Despite my background as a research student in a school of Literature, Drama and Creative Writing, to my shame, I tend to focus on fiction and neglect poetry. So it was a revelation to be introduced, by Dr Chisomo Kalinga, to Kayo Chingonyi’s Kumukanda and Dr Stella Nyanzi’s collection, No Roses from My Mouth: Poems from Prison. It demonstrated how powerful poetry can be and how important it is to remain open to sources outside of my usual comfort zone. A hallmark of the power of a network such as Black Health and the Humanities is its ability to promote interdisciplinary interpretations. Over the course of the two-day workshops, I met scholars involved with or with interests in water security, midwifery and clinical research, and Afro-feminism, to name a small few. Dr Josie Gill and Dr Amber Lascelles ensured a truly vibrant, diverse set of disciplines and interests were represented, all underpinned by our shared interests in how arts and humanities interplays with an understanding and the improving of the health of black people today and furthers our understanding of colonised black people of the past.

Participation in the Black Health and Humanities Network has proved invaluable in terms of networking opportunities. As a black scholar with an interest in the black humanities, it was a new experience sharing ideas and discussing them with so many scholars. For example, during my MA, there were no other black students, with one student of colour from India and one lecturer of colour; only my project concerned itself with black issues. For my PhD I find a similar make up, I’ve only met three fellow PhD students of colour, two of them introduced through my supervisor, one of the only black female professors in the department and part of the small number in the country. It was invigorating to see how lively the scene of research into black issues and concerns is– seeking to make sense and to create new spaces and new interpretations at the intersection of race and medicine.
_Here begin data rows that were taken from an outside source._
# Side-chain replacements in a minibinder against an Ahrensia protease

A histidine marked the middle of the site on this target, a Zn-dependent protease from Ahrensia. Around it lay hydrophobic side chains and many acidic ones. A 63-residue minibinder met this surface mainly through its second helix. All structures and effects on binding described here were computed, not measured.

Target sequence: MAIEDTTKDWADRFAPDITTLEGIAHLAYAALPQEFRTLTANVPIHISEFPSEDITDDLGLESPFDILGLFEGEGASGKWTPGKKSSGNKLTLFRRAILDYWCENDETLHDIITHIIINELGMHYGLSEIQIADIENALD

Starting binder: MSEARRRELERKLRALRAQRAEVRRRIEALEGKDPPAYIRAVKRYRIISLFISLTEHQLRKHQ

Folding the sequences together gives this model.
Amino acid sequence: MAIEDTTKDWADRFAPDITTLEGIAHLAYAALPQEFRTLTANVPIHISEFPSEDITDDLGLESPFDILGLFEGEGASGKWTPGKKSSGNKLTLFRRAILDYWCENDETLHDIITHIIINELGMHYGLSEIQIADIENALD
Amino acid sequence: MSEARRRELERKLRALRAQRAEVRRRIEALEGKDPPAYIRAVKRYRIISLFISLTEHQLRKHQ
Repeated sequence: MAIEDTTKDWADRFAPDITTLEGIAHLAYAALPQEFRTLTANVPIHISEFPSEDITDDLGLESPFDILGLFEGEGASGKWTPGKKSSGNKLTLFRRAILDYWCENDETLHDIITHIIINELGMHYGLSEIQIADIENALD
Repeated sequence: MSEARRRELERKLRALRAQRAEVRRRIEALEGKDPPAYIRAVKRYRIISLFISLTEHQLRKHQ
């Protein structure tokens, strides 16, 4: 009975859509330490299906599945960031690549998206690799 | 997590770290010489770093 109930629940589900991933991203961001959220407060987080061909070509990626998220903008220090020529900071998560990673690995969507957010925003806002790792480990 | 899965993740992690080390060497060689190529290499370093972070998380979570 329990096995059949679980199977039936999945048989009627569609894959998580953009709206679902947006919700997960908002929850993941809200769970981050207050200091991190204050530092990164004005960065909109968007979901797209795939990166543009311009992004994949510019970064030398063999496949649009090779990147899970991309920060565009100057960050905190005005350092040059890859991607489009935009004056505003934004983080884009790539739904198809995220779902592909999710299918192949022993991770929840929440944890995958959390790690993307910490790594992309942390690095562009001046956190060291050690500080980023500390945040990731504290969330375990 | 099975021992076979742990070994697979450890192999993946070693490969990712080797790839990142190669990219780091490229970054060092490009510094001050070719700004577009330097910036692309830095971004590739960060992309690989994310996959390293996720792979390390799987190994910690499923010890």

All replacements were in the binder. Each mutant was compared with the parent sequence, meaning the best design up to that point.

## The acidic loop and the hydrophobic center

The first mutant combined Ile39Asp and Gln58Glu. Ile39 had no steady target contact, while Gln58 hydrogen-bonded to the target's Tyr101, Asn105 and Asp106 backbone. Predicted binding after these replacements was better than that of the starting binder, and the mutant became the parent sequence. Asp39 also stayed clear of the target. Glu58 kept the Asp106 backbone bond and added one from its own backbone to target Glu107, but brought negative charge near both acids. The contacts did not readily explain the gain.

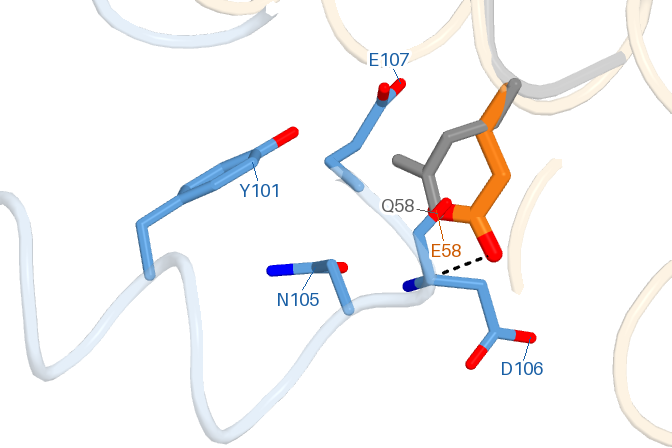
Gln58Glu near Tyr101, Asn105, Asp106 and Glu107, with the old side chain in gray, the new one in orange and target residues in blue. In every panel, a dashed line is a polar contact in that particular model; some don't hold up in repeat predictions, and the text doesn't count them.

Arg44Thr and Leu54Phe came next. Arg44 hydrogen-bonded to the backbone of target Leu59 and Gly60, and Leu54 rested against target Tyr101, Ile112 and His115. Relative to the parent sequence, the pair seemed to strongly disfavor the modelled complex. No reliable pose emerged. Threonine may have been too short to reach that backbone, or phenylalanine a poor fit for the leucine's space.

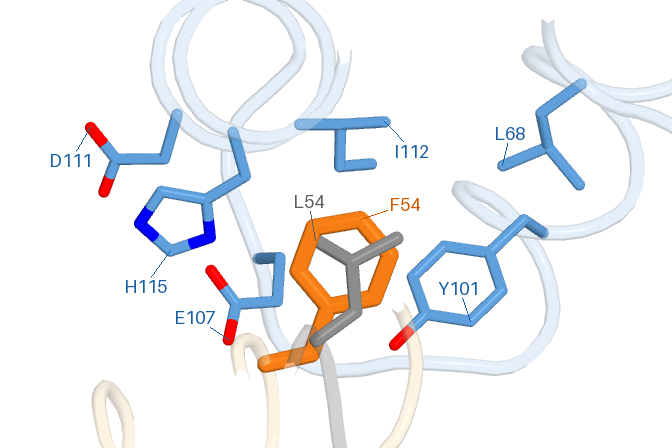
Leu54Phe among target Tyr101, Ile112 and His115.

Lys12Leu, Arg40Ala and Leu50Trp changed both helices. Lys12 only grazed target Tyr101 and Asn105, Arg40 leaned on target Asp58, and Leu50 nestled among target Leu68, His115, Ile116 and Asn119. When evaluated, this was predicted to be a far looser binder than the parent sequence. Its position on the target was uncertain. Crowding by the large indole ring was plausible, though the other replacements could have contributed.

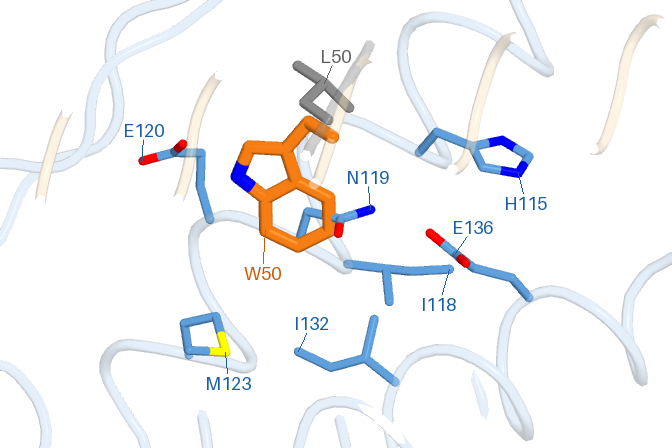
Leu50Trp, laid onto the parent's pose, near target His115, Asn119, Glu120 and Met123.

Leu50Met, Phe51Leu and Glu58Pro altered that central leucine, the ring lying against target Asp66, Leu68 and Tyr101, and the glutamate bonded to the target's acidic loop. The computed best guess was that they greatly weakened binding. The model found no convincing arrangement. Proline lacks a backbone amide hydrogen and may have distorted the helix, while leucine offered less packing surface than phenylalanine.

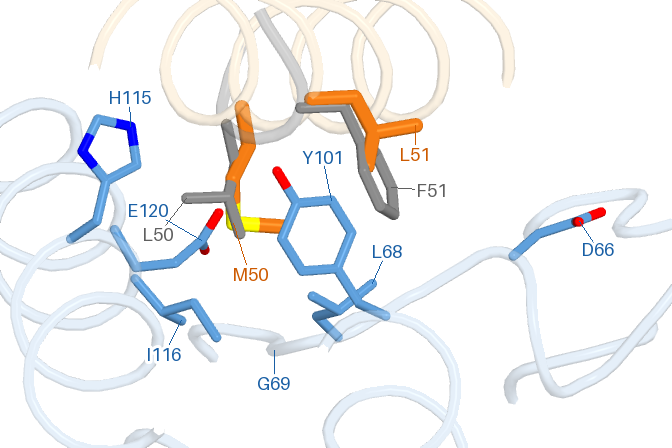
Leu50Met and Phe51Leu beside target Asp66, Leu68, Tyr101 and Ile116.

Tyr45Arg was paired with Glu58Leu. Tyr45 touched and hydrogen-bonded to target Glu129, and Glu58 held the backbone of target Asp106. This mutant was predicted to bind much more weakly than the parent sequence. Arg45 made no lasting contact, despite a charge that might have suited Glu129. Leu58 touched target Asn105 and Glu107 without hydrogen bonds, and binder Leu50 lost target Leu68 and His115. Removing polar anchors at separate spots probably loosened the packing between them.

I found Dr Josie Gill and Dr Amber Lascelles both professional and warm, the physical shakedown before the free writing exercise at the end of the workshop really surprised me; it made the closing hour a lot more personal and memorable and I go into future workshops knowing they will be well-run and thought out. Since the workshop, participants have formed a WhatsApp group and are in regular contact, sharing upcoming events and supporting ideas. I personally plan to discuss our work with a fellow creative writer  next week, and I was alerted to a talk I would have missed by the sharing of information in the group.

We look forward to the next workshops in June!